Large deformation plasticity without \({\textbf {F}}^e{\textbf {F}}^p\): a basic Riemannian geometric model for metals

Abstract

We propose a continuum viscoplasticity model for metals where the kinematic aspects and those pertaining to microstructural reorganizations are intrinsically described through Riemannian geometry. Towards this, in addition to a Euclidean deformed manifold, we introduce a time-parametrized Riemannian material manifold where a metric tensor characterizes the irreversible configurational changes due to moving defects, e.g. dislocations or grain boundaries causing plastic deformation. Moreover, we also make use of a time-parametrized Euclidean reference manifold which shares the same macroscopic shape/size as the material manifold. The setup dispenses with the need for a multiplicative decomposition of the deformation gradient.
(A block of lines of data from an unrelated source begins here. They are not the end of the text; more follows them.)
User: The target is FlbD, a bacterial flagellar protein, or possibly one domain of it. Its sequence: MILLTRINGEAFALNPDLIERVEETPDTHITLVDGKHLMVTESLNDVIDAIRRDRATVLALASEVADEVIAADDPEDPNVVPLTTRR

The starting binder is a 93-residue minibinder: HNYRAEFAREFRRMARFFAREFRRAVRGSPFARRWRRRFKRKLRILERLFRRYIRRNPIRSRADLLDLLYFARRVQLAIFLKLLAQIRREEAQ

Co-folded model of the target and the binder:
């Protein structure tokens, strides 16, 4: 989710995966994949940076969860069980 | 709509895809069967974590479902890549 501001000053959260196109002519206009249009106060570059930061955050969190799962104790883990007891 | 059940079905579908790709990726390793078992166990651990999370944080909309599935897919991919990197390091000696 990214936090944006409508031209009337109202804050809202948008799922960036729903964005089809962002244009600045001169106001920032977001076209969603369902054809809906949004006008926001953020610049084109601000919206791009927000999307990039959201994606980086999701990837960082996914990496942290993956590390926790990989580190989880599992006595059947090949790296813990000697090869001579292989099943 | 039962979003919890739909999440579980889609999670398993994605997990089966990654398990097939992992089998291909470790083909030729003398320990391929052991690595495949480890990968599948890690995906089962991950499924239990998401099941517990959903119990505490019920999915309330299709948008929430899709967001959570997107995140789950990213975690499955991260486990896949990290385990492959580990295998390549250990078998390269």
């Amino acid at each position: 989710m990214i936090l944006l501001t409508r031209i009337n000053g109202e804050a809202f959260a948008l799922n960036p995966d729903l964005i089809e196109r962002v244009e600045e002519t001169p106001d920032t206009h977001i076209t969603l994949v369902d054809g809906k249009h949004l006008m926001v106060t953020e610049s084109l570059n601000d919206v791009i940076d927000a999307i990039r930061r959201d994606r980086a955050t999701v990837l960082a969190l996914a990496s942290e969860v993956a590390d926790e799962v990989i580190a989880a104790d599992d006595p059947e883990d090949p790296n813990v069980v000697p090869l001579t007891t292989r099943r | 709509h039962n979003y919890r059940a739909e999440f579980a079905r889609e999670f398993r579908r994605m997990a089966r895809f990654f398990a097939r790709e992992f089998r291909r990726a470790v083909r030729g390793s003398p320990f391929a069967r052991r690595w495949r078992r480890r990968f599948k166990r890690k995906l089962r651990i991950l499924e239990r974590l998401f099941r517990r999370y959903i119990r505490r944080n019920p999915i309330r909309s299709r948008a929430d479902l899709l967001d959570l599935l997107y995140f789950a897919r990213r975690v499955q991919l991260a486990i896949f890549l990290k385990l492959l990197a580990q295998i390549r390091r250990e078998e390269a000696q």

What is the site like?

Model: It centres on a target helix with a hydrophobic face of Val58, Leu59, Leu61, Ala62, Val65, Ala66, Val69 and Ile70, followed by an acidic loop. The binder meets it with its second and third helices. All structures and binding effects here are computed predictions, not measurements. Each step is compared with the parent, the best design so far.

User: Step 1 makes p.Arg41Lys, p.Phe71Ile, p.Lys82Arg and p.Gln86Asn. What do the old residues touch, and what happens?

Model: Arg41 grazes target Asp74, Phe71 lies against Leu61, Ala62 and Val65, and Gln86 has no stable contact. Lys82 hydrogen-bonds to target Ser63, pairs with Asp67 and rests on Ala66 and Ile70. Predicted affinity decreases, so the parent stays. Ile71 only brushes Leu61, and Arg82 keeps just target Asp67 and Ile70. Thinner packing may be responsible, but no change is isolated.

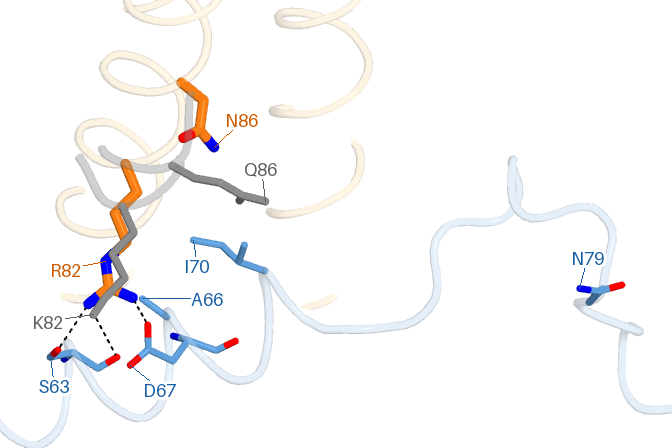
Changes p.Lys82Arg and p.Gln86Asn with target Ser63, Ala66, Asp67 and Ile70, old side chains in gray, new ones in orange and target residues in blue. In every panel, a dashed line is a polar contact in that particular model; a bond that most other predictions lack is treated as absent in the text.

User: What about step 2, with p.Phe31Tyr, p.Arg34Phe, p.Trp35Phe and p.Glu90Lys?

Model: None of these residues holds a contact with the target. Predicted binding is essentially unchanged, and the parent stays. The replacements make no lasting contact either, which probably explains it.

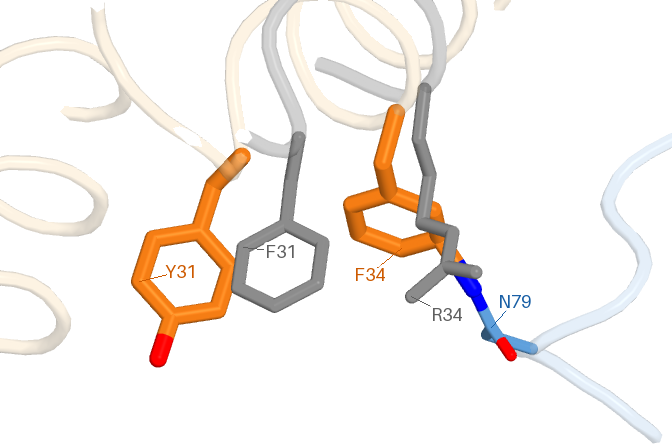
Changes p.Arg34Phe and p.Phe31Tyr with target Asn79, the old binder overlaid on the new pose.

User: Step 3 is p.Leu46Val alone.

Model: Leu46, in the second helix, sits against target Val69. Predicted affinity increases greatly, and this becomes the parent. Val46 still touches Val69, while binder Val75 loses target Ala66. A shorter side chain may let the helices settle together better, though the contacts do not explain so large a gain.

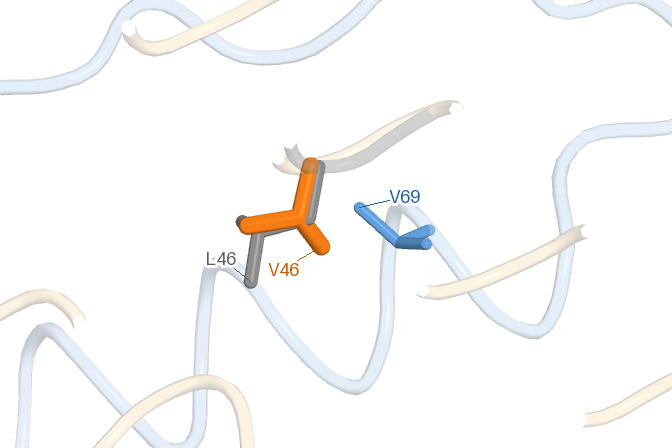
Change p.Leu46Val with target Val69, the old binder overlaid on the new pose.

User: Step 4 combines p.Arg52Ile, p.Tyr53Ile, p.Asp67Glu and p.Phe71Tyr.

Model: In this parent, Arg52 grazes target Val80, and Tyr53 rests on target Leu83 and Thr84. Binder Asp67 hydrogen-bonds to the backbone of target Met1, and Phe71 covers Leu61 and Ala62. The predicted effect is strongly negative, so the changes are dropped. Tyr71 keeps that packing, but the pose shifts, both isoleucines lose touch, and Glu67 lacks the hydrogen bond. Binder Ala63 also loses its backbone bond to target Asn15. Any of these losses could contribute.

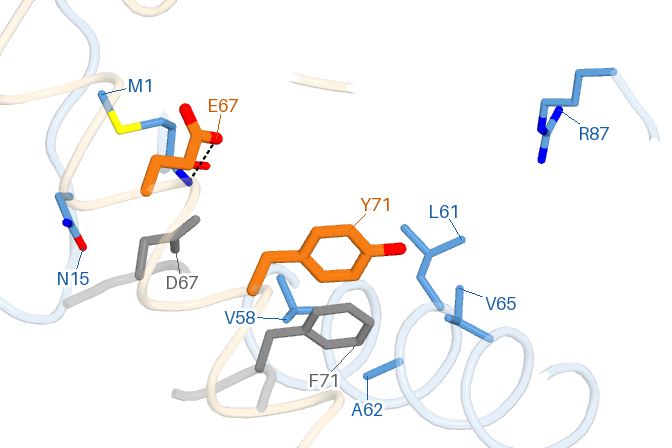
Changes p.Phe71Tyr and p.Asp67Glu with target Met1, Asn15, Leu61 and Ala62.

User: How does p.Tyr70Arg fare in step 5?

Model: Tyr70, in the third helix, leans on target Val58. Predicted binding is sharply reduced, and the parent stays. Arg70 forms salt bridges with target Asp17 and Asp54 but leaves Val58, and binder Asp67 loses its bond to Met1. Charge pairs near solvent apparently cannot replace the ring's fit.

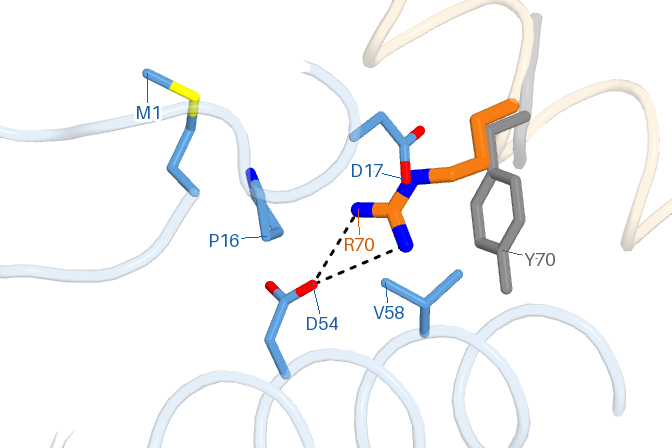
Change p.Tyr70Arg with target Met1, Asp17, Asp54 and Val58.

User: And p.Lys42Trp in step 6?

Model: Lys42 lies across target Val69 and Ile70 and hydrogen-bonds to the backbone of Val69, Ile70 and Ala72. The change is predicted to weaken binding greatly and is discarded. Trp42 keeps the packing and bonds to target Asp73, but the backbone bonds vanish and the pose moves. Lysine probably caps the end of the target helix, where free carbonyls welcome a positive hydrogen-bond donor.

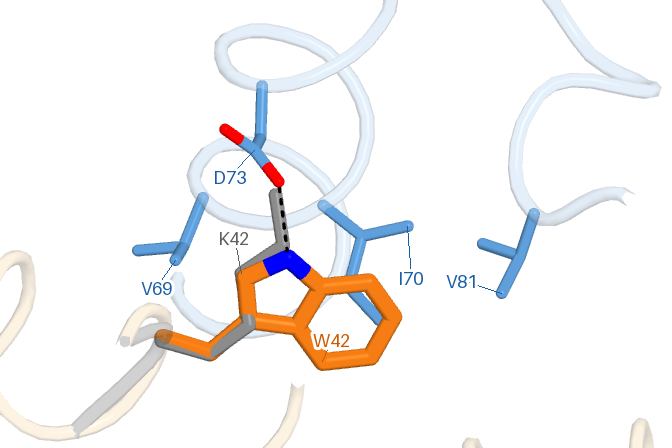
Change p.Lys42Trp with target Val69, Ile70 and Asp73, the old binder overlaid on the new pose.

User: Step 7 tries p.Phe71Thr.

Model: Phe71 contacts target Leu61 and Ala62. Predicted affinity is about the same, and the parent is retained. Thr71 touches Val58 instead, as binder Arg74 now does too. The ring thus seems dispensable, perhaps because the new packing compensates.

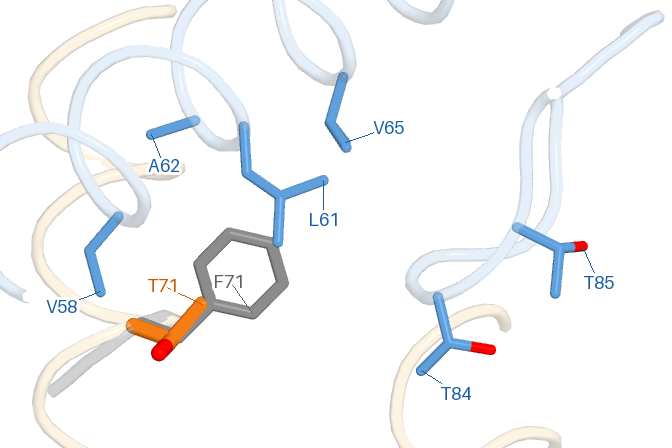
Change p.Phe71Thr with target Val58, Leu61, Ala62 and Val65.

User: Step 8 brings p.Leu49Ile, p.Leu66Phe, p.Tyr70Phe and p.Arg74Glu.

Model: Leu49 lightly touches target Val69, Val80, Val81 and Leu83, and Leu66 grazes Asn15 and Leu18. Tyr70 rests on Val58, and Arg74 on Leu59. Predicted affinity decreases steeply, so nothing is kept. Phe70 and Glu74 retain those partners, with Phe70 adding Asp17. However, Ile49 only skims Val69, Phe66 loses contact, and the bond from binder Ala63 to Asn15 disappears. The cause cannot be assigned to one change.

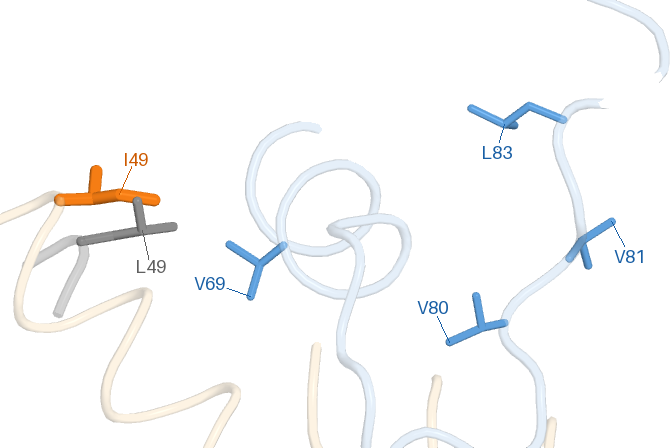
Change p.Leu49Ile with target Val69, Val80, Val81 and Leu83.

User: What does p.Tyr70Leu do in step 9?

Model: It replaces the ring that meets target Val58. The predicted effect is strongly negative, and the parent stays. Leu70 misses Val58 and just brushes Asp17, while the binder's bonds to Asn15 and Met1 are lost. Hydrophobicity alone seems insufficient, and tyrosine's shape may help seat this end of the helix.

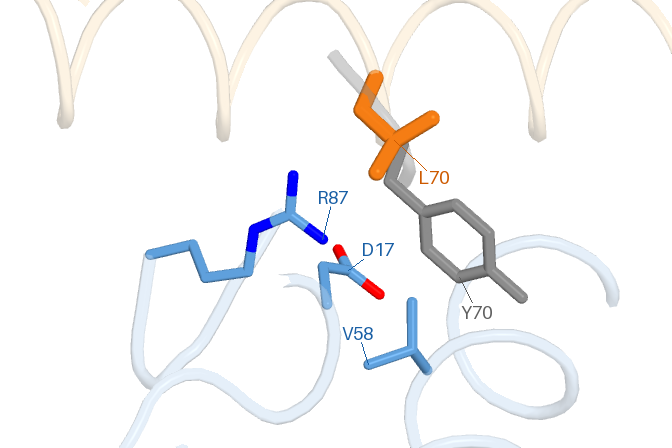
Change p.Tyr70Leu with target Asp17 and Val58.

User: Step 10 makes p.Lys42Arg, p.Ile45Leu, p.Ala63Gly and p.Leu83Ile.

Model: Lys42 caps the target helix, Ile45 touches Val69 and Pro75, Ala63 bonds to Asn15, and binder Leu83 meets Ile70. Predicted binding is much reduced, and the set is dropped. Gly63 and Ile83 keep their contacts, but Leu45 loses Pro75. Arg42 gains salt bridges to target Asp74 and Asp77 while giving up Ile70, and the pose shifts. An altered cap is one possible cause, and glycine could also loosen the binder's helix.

Constitutive closure of the unknown fields, appearing in the metric tensor, is organised through two-temperature non-equilibrium thermodynamics. The approach naturally leads to terms containing higher order gradients of variables describing plastic deformation. Use of the virtual power principle yields a macroscopic force balance for mechanical deformation and a microscopic force balance giving the nonlocal flow rule. Evolution equations for the two temperatures are also coupled with plastic deformation. Numerical simulations on homogeneous and inhomogeneous deformation in oxygen-free high conductivity copper are carried out to validate the model. Simulations of an inhomogeneous deformation scenario, the Taylor impact test to wit, are then performed. To further explore the model, we simulate shear band propagation in a doubly notched plate under impact. The study offers interesting insights into the role of Riemann curvature in band formation.